2. A patient is prescribed finasteride (Proscar) for benign prostatic hyperplasia (BPH). What should the nurse include in the patient teaching regarding the expected outcomes of this therapy?
- A. The medication will cure BPH after treatment is complete.
- B. The effects of the medication may take several weeks or months to become noticeable.
- C. The medication may cause increased hair growth.
- D. The medication may decrease libido.
Correct answer: B
Rationale: The correct answer is B. The effects of finasteride in treating BPH may take several weeks or months to become noticeable, so patients should be informed about this expected time frame. Choice A is incorrect because finasteride does not cure BPH but helps manage symptoms. Choice C is incorrect as increased hair growth is a side effect of finasteride, not an expected outcome for BPH treatment. Choice D is also incorrect as decreased libido is a potential side effect of finasteride, not an expected outcome for BPH treatment.

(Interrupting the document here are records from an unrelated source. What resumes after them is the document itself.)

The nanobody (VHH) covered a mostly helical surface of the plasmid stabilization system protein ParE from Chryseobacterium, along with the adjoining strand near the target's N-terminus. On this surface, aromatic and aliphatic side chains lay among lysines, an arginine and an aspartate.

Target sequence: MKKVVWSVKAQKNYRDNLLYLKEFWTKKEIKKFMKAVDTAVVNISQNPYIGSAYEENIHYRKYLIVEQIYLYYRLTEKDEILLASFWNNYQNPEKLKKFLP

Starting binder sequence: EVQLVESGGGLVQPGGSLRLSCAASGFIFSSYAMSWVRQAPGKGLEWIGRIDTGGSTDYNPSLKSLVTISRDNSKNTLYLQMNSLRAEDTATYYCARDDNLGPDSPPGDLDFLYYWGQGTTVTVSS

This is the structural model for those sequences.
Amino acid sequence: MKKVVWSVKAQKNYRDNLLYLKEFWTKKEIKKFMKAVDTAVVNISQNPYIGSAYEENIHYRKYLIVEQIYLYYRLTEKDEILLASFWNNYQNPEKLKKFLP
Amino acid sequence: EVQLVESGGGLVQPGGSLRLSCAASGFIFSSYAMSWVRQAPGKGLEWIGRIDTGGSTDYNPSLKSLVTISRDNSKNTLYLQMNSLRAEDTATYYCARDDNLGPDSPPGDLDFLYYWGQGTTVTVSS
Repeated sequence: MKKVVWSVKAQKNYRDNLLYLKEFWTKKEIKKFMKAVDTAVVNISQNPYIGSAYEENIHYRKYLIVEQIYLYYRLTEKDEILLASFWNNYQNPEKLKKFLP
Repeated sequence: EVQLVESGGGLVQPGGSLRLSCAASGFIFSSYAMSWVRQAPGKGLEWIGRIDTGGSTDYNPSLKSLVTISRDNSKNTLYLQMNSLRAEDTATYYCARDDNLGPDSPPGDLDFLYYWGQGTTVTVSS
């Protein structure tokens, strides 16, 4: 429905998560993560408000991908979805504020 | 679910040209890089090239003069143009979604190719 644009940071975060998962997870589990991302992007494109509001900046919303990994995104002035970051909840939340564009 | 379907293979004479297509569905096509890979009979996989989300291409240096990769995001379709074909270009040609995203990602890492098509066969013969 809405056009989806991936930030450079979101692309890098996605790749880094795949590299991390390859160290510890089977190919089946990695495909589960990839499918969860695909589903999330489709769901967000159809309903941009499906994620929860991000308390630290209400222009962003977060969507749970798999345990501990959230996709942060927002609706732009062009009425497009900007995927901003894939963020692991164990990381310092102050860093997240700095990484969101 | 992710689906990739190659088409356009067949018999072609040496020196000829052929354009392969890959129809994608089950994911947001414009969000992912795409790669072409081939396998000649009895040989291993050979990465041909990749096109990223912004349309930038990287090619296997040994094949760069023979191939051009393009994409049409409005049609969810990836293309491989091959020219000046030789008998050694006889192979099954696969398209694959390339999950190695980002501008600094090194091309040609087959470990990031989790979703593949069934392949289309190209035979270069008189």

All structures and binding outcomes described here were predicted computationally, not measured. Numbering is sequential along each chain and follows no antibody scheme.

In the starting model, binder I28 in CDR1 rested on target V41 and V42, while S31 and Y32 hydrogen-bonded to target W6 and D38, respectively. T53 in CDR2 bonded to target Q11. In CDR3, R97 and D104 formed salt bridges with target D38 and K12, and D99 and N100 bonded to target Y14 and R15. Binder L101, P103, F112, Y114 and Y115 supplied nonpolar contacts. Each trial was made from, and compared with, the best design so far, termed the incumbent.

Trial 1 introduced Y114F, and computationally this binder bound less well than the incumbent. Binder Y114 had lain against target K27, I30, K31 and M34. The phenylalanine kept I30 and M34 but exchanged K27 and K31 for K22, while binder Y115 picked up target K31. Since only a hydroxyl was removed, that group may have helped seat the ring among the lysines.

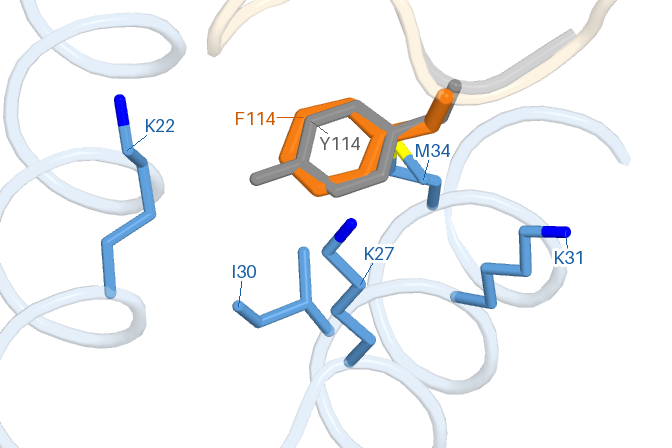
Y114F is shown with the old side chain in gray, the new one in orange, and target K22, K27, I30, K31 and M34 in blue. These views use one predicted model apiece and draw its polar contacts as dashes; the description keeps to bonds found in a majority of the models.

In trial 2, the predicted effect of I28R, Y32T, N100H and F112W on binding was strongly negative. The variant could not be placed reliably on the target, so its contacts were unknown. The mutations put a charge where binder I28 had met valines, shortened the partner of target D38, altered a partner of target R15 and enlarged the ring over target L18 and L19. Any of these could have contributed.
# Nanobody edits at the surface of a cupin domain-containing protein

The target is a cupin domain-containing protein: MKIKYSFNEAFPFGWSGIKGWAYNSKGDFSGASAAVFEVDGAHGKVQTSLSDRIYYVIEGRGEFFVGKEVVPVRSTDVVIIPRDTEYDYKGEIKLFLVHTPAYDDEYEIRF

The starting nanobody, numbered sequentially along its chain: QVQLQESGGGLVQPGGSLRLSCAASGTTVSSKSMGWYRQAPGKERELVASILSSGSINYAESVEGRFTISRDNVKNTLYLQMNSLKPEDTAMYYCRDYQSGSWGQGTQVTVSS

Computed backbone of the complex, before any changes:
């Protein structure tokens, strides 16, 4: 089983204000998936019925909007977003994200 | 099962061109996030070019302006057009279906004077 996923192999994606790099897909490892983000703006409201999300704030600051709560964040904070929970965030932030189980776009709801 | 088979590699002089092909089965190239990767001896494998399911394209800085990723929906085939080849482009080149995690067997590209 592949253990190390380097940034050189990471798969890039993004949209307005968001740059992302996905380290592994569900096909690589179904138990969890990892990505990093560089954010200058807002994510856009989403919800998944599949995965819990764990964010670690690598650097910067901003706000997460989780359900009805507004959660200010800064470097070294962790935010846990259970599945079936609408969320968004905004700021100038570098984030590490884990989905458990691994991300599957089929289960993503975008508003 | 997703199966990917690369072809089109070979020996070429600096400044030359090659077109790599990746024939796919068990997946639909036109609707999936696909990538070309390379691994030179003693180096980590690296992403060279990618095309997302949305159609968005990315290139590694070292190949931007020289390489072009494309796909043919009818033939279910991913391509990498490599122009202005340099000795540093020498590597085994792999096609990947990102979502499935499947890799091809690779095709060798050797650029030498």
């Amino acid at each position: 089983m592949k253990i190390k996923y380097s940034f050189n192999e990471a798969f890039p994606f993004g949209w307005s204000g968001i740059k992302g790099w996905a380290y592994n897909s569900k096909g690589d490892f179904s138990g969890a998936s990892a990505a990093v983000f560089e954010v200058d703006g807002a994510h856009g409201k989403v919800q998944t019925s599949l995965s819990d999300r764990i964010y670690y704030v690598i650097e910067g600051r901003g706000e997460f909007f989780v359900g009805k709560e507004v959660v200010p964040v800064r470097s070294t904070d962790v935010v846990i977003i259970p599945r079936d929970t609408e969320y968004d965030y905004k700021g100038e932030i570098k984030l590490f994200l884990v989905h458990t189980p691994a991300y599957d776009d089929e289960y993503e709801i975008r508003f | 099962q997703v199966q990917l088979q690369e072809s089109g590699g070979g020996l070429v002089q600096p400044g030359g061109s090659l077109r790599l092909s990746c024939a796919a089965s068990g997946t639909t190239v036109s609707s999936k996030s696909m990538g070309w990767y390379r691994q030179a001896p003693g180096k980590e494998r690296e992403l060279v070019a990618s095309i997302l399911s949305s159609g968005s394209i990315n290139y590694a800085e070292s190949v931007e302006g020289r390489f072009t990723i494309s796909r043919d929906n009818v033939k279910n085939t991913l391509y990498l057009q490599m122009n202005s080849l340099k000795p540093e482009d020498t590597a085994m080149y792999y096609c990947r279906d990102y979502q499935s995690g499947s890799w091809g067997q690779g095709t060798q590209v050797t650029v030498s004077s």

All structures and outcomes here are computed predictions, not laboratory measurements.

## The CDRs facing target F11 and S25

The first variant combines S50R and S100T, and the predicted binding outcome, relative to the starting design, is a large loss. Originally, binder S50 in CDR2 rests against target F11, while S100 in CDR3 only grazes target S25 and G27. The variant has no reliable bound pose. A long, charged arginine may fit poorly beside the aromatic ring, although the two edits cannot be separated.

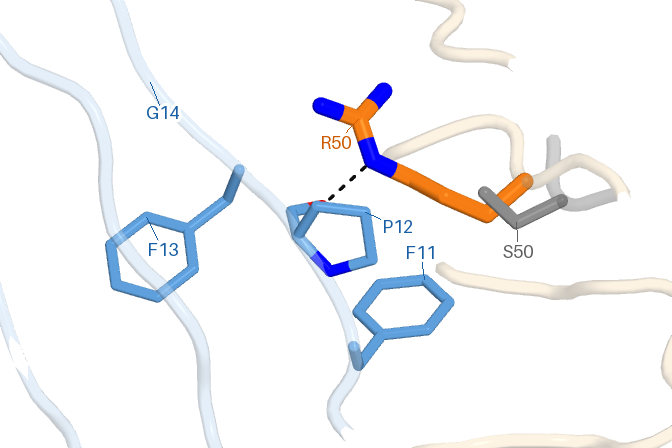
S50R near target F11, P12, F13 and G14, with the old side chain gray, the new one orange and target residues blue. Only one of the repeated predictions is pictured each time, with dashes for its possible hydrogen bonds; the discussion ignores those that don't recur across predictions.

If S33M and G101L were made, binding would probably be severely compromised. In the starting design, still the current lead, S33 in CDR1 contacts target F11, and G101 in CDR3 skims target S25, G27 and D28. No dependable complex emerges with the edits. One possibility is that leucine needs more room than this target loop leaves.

3. Which immunoglobulin presents the first challenge to the antigen?
- A. IgA
- B. IgG
- C. IgM
- D. IgE
Correct answer: C
Rationale: IgM is the first immunoglobulin to challenge the antigen during an immune response. IgM is the primary antibody produced during the initial or primary immune response. It is efficient in agglutination and complement activation, making it crucial in the early stages of defense. IgA is mainly found in mucosal areas and secretions. IgG is the most abundant antibody in circulation and is involved in secondary immune responses. IgE is primarily associated with allergic reactions and parasitic infections. Therefore, IgM is the correct choice as it acts first during the immune response, while the other immunoglobulins have different roles and functions.
4. Which of the following describes the pathophysiology of exercise-induced asthma?

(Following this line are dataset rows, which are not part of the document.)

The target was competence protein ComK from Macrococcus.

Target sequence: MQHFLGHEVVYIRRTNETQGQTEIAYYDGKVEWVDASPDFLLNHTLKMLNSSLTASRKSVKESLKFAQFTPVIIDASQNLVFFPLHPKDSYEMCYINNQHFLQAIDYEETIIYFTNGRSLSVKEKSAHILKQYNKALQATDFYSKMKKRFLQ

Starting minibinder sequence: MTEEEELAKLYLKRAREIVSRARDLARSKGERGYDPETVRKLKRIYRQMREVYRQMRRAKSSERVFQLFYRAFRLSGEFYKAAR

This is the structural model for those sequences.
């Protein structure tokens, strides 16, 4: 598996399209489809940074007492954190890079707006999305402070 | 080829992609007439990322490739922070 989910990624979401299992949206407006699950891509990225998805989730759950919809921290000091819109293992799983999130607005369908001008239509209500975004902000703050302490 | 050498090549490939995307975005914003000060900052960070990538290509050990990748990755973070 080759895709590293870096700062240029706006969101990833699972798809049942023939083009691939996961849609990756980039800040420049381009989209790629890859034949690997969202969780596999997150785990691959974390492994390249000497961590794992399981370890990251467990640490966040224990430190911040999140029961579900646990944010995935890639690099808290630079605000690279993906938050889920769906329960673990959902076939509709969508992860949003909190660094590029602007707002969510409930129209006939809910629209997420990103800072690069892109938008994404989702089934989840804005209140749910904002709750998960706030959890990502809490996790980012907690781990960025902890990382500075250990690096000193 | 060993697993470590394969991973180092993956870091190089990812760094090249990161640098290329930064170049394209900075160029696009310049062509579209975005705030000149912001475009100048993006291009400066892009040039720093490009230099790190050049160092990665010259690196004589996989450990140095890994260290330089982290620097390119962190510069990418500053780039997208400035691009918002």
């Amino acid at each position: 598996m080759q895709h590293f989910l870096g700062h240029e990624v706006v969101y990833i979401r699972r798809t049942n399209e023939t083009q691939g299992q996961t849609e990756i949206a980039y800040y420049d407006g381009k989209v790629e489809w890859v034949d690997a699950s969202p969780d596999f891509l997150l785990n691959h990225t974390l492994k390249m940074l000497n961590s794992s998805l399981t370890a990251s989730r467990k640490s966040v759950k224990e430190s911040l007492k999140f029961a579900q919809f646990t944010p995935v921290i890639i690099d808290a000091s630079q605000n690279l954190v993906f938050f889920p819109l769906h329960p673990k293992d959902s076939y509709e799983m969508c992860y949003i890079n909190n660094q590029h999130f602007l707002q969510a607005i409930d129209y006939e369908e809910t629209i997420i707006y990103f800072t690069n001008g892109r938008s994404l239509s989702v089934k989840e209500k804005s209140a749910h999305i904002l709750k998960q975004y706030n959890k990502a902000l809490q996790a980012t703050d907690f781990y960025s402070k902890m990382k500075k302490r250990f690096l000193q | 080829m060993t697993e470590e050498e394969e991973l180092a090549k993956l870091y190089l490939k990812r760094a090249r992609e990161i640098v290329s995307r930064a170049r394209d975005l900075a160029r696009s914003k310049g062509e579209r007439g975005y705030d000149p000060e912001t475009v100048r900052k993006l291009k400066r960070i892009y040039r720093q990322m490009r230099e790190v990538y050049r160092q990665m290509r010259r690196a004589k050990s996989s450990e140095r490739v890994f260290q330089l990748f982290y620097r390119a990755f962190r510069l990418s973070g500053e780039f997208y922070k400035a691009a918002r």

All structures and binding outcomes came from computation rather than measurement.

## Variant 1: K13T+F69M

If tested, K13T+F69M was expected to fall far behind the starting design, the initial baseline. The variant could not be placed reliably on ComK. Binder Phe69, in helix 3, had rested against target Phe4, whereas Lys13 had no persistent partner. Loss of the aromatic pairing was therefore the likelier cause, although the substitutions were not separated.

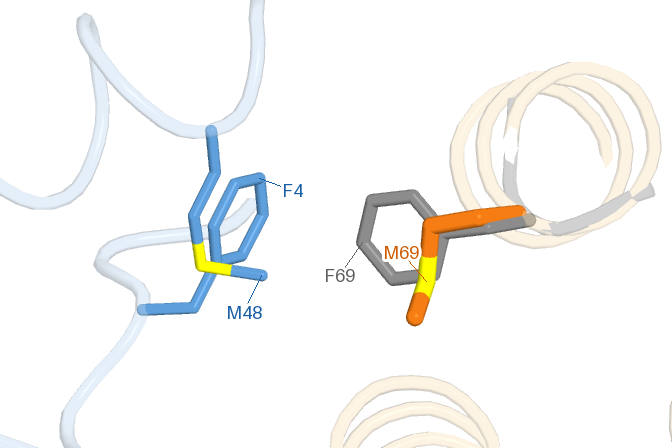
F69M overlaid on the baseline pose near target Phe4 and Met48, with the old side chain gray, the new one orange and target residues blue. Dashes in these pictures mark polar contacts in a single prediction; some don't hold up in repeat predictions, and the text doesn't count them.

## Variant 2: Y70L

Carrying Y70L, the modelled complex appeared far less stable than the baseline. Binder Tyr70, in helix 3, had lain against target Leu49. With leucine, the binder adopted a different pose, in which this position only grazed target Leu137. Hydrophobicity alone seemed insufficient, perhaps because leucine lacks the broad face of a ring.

- A. Bronchospasm after exercise
- B. IgE-mediated inflammatory response to antigen
- C. Bronchoconstriction after ingesting high-allergen foods
- D. Increased mucus production due to a genetic mutation
Correct answer: A
Rationale: The correct answer is A: 'Bronchospasm after exercise.' Exercise-induced asthma involves the narrowing of the airways (bronchospasm) triggered by physical activity. This bronchospasm leads to symptoms such as coughing, wheezing, and shortness of breath. Choices B, C, and D are incorrect because exercise-induced asthma is not primarily caused by an IgE-mediated inflammatory response to an antigen, bronchoconstriction after ingesting high-allergen foods, or increased mucus production due to a genetic mutation.

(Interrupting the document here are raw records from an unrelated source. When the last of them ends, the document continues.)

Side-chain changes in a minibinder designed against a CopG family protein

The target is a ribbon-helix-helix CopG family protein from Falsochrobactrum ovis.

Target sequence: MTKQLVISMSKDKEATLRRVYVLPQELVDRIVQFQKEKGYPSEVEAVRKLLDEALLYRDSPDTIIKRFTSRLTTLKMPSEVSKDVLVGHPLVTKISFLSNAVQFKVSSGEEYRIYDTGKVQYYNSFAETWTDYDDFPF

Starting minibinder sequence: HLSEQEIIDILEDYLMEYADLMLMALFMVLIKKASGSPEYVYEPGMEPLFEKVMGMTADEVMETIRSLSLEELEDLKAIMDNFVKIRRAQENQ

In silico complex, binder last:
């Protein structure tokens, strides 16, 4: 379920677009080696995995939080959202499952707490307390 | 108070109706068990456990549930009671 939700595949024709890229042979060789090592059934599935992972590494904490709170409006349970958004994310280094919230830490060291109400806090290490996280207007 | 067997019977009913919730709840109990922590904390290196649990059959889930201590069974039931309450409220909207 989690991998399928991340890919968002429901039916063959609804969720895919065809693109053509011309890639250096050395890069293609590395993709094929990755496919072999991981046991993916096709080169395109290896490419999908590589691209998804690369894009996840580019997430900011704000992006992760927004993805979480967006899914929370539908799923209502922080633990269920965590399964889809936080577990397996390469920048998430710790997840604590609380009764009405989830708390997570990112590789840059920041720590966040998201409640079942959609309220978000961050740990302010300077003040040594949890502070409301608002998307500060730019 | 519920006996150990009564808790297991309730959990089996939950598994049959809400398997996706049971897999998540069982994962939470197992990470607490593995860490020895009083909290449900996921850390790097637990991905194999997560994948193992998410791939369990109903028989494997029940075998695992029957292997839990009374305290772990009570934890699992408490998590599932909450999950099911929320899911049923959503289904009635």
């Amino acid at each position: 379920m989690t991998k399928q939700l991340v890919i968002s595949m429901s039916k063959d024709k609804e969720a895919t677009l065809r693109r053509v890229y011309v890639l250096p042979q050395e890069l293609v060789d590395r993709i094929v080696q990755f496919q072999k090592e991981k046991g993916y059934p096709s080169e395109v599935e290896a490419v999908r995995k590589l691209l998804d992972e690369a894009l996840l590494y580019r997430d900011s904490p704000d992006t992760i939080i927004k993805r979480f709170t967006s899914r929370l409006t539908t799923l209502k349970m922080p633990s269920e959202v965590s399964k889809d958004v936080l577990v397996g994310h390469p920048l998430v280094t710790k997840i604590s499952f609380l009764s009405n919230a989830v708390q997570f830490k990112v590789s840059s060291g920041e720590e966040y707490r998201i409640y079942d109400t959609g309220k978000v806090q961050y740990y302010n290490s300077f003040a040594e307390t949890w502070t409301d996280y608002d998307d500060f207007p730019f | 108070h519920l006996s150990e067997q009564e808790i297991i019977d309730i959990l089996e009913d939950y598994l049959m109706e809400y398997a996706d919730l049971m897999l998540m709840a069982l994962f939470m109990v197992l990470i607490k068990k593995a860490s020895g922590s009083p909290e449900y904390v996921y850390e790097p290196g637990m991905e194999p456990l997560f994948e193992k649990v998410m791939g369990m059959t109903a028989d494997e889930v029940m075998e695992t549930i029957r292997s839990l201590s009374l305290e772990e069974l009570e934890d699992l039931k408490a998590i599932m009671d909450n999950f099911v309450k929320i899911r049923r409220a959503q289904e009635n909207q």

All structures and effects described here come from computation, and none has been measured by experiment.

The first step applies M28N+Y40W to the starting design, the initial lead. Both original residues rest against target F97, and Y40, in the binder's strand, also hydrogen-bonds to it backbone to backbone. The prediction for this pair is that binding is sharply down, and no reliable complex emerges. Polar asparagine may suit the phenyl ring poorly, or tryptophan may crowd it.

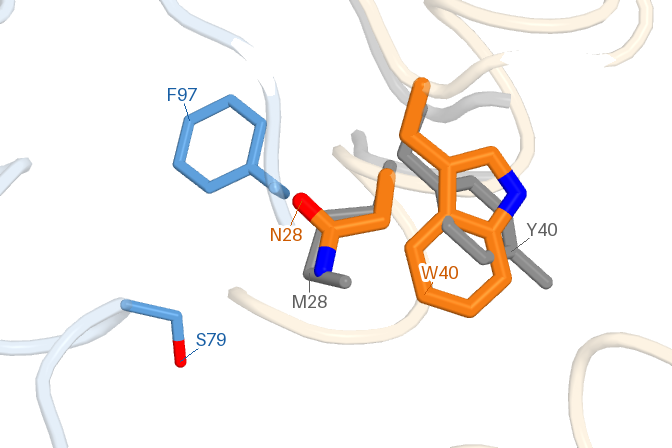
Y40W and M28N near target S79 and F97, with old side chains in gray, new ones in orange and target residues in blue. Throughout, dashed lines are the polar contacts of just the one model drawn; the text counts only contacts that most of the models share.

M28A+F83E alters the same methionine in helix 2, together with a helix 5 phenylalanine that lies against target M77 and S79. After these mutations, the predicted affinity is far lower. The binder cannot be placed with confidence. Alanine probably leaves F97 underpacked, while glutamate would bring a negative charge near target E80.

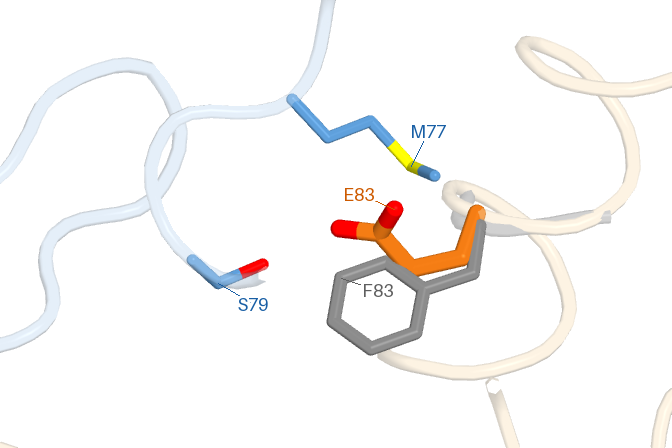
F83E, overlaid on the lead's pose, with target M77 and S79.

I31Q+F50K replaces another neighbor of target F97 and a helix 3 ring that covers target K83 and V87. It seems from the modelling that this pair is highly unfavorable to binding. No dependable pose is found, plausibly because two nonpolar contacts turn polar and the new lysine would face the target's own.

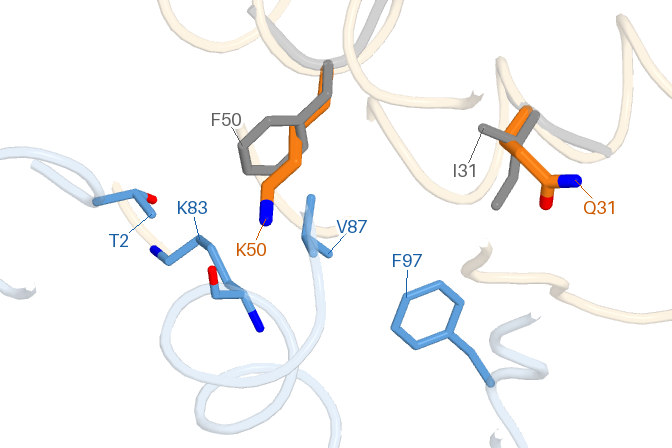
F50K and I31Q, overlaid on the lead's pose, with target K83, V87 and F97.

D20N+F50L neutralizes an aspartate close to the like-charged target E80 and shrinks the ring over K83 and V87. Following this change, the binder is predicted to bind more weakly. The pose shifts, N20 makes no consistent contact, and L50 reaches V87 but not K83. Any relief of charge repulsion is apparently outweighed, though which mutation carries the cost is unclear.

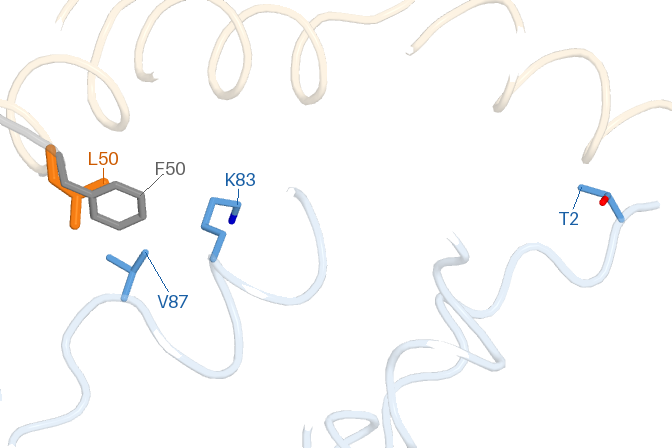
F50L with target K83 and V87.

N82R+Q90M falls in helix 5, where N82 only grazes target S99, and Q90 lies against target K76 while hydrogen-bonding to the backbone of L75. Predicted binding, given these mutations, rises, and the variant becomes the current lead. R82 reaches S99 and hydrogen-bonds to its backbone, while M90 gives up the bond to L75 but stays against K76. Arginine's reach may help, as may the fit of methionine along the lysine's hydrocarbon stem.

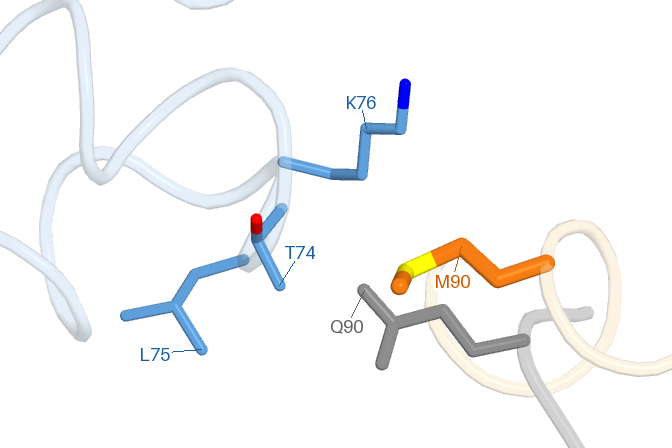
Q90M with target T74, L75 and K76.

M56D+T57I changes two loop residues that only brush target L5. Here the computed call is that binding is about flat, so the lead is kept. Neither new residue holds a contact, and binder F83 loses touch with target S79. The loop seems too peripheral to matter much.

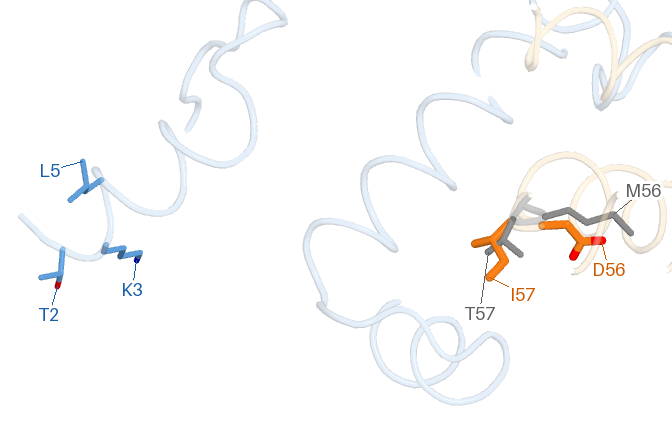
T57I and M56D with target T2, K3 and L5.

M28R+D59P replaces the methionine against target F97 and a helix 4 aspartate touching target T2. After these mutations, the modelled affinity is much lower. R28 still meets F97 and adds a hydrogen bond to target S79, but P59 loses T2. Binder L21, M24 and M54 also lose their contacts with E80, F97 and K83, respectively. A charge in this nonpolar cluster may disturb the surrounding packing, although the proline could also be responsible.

5. An 8-year-old boy has been diagnosed with a sex hormone deficiency and has begun a course of treatment with testosterone. What change in the boy's health status would necessitate a stop to the course of treatment?
- A. Excessive growth in height
- B. Signs of puberty
- C. Recurrent urinary tract infections
- D. Increased blood pressure
Correct answer: B
Rationale: In an 8-year-old boy with a sex hormone deficiency being treated with testosterone, the appearance of signs of puberty would necessitate stopping the treatment. Testosterone therapy in this case aims to supplement the deficient sex hormones but should not trigger premature puberty. Excessive growth in height (choice A) is not a typical reason to stop testosterone therapy. Recurrent urinary tract infections (choice C) and increased blood pressure (choice D) are not directly related to testosterone therapy in this context.